Sem acesso à educação e obrigadas a usar burqas: Os direitos retirados às mulheres afegãs por radicais talibãs
Investigação revela que mulheres afegãs estão "a enfrentar o colapso dos seus direitos, sonhos e riscos para a sua sobrevivência".
O líder dos radicais Talibã ordenou que as mulheres do país cobrissem totalmente os rostos em público. Esta é uma das medidas implementadas no Afeganistão que viola os direitos das mulheres afegãs, depois do seu acesso à educação ser recusado ou de serem proibidas de viajar sozinhas.Uma investigação da Human Rights Watch e do Instituto de Direitos Humanos da Universidade de San Jose State, nos EUA, revela que as mulheres afegãs estão "a enfrentar o colapso dos seus direitos, sonhos e riscos para a sua sobrevivência".
Para além de serem obrigadas a usar burqa, as mulheres do Afeganistão estão ainda privadas de participar em eventos televisivos e de viajarem sem um acompanhante do sexo masculino.
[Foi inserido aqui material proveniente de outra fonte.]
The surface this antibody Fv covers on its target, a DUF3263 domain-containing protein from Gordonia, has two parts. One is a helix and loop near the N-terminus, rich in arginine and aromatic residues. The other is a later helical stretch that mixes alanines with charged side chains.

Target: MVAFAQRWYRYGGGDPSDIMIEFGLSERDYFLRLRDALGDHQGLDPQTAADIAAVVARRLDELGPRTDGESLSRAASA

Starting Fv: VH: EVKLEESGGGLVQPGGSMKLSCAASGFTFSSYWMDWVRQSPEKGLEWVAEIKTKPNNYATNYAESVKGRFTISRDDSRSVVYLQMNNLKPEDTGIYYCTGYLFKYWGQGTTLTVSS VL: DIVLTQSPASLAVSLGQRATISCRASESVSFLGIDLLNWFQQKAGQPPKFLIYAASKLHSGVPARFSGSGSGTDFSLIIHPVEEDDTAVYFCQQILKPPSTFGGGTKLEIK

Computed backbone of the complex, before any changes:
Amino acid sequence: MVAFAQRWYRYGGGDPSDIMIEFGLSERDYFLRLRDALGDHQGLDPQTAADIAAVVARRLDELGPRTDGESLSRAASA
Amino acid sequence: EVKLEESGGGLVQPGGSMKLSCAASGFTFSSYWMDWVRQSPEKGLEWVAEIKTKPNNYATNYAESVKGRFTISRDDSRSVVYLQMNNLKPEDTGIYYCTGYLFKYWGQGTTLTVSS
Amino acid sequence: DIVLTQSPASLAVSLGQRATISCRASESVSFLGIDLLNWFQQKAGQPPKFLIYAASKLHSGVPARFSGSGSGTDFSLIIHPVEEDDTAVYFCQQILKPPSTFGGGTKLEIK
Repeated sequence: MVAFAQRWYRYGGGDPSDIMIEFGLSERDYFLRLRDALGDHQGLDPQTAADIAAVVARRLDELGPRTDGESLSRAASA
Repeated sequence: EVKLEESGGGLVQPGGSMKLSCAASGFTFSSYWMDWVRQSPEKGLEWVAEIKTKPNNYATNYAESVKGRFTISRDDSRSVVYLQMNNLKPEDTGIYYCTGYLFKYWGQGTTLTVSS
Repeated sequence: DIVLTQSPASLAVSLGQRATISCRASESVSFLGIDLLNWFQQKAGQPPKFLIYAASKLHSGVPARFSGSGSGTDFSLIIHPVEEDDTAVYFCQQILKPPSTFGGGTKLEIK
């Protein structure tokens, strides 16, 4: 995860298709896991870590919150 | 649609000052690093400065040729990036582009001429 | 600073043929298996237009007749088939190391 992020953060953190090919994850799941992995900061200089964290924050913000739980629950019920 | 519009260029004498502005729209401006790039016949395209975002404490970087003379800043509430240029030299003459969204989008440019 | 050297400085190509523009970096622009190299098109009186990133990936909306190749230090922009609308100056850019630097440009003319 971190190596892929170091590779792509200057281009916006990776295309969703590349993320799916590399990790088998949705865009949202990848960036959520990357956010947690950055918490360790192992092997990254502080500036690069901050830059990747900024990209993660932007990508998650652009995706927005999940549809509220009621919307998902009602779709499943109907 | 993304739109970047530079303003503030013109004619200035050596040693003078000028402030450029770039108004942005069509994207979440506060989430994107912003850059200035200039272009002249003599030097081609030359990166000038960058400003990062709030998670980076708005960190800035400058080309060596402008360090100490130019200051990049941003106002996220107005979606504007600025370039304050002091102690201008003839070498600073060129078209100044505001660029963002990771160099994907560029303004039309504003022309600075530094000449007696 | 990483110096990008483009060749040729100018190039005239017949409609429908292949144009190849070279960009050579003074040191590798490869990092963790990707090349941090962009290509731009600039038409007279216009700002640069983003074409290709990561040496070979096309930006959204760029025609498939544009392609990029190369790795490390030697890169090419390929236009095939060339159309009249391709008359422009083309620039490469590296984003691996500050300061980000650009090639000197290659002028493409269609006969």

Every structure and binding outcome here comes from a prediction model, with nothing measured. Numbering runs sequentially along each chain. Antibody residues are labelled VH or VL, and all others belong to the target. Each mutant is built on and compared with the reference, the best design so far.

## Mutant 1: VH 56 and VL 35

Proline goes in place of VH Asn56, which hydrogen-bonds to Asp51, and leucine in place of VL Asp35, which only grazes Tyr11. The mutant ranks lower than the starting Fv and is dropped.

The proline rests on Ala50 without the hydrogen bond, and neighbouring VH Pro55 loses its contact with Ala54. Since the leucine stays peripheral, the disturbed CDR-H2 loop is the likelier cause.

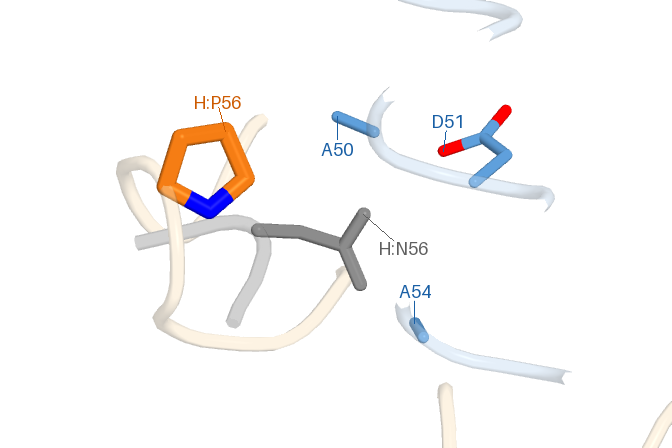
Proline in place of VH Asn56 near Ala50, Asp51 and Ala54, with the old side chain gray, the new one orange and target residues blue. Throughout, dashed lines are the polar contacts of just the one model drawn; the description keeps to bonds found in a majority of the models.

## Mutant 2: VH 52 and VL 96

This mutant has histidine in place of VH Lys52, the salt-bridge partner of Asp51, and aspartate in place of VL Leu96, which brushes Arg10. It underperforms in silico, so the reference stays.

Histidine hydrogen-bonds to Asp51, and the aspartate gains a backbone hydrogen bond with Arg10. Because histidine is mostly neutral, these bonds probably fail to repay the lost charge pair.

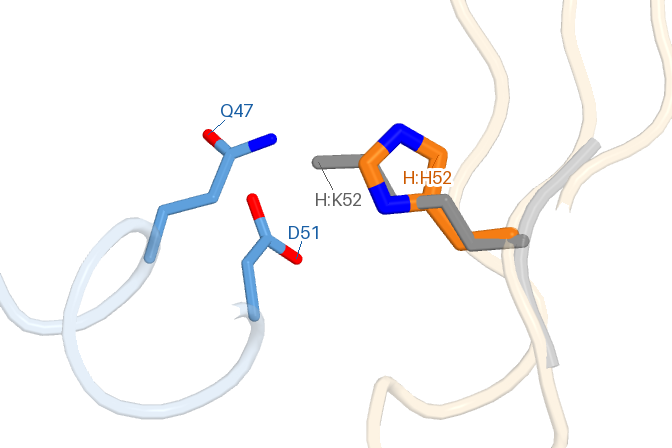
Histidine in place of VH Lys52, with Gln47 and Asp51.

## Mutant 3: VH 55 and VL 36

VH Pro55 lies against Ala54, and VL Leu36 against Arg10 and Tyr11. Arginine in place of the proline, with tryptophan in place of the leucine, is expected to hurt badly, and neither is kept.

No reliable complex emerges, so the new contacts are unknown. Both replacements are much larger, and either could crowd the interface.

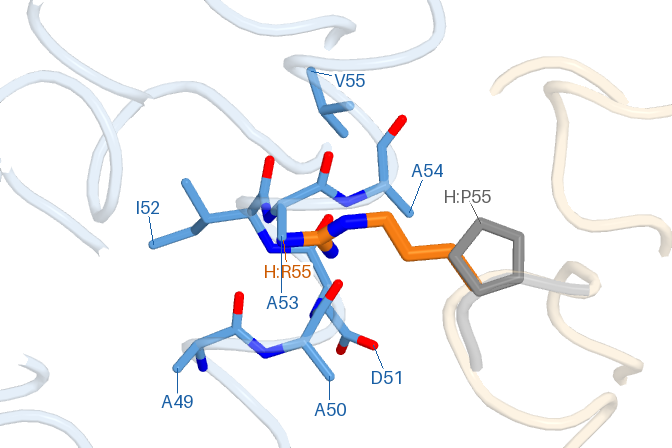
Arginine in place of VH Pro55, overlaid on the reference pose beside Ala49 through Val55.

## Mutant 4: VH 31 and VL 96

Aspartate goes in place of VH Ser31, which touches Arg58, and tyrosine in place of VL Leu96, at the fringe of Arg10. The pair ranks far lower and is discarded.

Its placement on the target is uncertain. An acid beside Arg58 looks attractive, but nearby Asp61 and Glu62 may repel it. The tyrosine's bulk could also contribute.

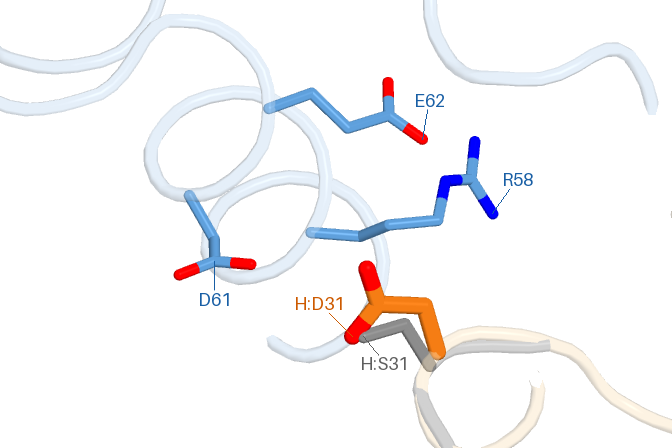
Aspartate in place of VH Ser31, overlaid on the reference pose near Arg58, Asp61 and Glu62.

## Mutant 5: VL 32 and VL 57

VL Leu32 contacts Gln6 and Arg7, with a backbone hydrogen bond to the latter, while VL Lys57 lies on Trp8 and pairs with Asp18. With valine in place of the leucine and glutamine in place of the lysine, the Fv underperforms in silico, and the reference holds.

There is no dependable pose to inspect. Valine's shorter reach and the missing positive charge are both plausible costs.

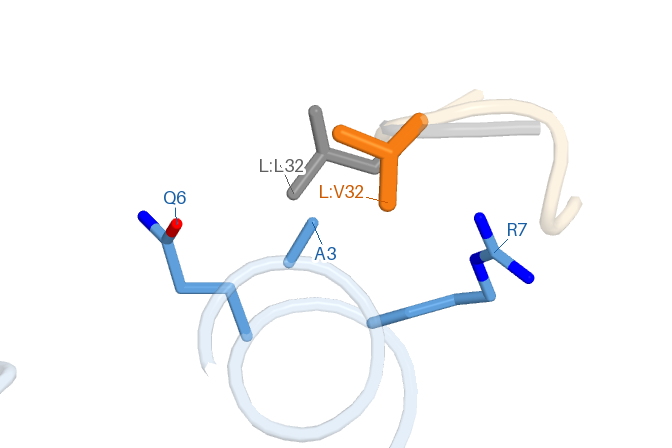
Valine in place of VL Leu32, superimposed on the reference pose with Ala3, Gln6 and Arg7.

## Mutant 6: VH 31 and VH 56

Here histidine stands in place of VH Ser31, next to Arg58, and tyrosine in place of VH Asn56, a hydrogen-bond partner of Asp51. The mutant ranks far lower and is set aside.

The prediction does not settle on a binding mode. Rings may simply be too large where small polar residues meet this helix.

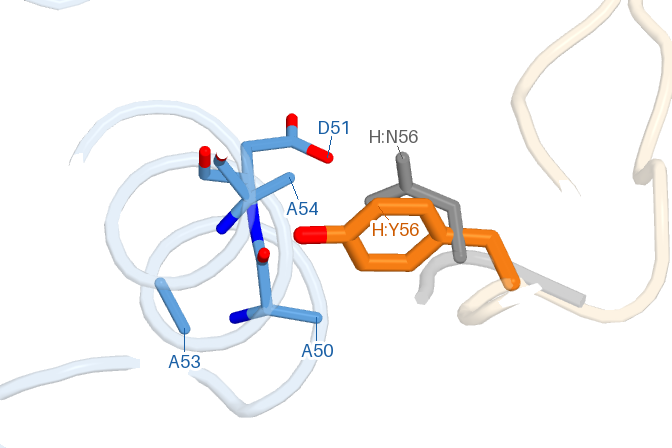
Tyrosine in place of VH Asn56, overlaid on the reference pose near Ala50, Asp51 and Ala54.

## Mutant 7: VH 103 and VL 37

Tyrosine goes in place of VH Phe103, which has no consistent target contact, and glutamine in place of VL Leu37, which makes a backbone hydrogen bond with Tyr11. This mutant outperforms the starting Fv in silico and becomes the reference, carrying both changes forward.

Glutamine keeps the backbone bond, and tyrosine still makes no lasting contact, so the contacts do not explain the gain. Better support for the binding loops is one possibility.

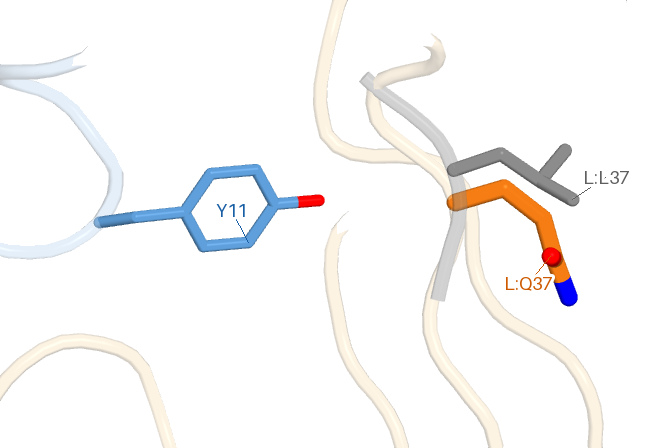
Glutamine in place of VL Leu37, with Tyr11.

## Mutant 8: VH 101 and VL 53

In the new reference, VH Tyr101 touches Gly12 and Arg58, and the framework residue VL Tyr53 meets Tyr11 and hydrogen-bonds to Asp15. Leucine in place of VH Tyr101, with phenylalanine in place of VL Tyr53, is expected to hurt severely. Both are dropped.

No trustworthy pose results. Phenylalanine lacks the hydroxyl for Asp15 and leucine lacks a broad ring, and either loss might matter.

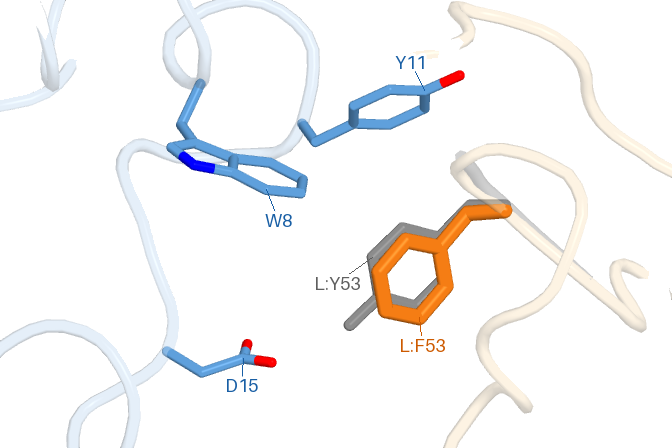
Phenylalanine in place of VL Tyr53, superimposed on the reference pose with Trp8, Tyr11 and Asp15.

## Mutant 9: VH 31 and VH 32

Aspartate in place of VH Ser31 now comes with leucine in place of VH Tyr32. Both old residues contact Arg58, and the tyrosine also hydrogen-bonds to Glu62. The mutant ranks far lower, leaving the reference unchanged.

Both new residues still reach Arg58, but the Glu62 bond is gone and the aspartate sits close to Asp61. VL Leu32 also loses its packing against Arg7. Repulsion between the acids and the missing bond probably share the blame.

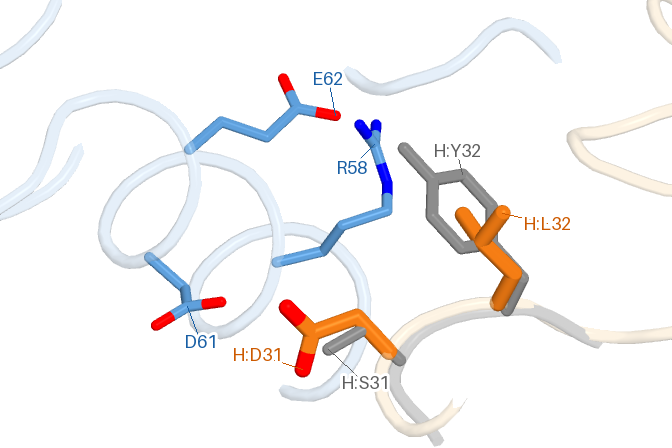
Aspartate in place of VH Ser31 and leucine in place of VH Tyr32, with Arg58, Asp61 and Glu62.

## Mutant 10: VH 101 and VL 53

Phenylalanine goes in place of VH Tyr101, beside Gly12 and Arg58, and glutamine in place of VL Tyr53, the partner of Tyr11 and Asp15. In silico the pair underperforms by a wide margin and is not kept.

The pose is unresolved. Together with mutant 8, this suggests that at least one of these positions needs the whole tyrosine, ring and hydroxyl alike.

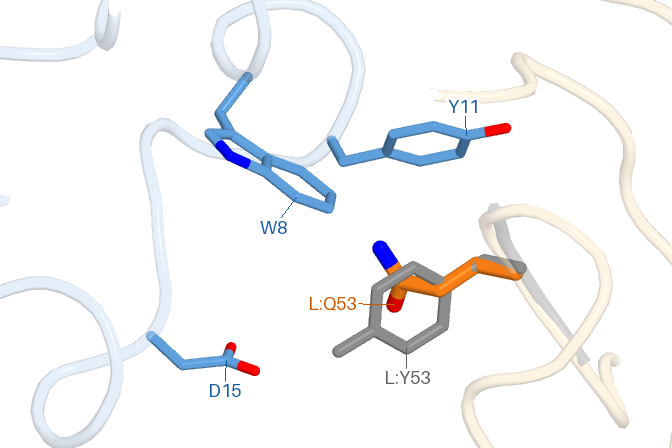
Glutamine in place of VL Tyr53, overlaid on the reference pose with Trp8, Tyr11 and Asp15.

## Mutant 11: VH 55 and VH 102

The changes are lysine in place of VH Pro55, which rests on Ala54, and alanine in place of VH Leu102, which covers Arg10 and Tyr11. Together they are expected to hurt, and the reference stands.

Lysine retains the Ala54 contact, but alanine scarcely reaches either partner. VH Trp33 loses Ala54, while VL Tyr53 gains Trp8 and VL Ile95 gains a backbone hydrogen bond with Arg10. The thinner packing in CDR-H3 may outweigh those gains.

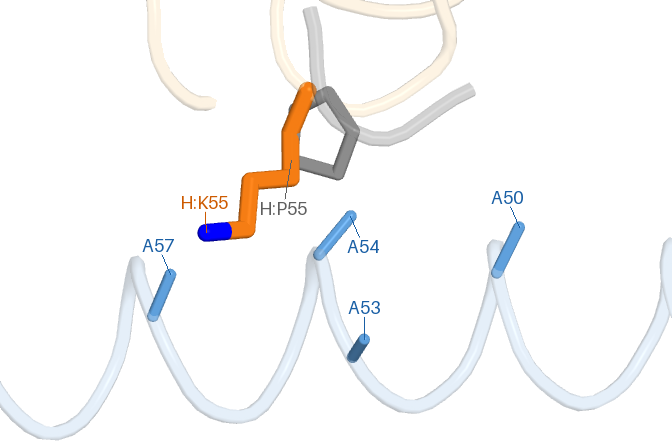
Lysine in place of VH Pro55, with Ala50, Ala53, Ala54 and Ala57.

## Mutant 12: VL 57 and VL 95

Não podem ainda trabalhar "ao lado dos homens", segundo o jornal britãnico The Independent
As raparigas com mais de 11 anos foram proibidas de ir à escola.
De acordo com um relatório publicado pelo Programa das Nações Unidas para o Desenvolvimento, as mulheres afegãs representavam 20% da força do trabalho do país, no ano de 2020.
"A falta de investimento na educação das raparigas terá consequências socioeconómicas terríveis para os próximos anos", pode ainda ler-se no mesmo relatório.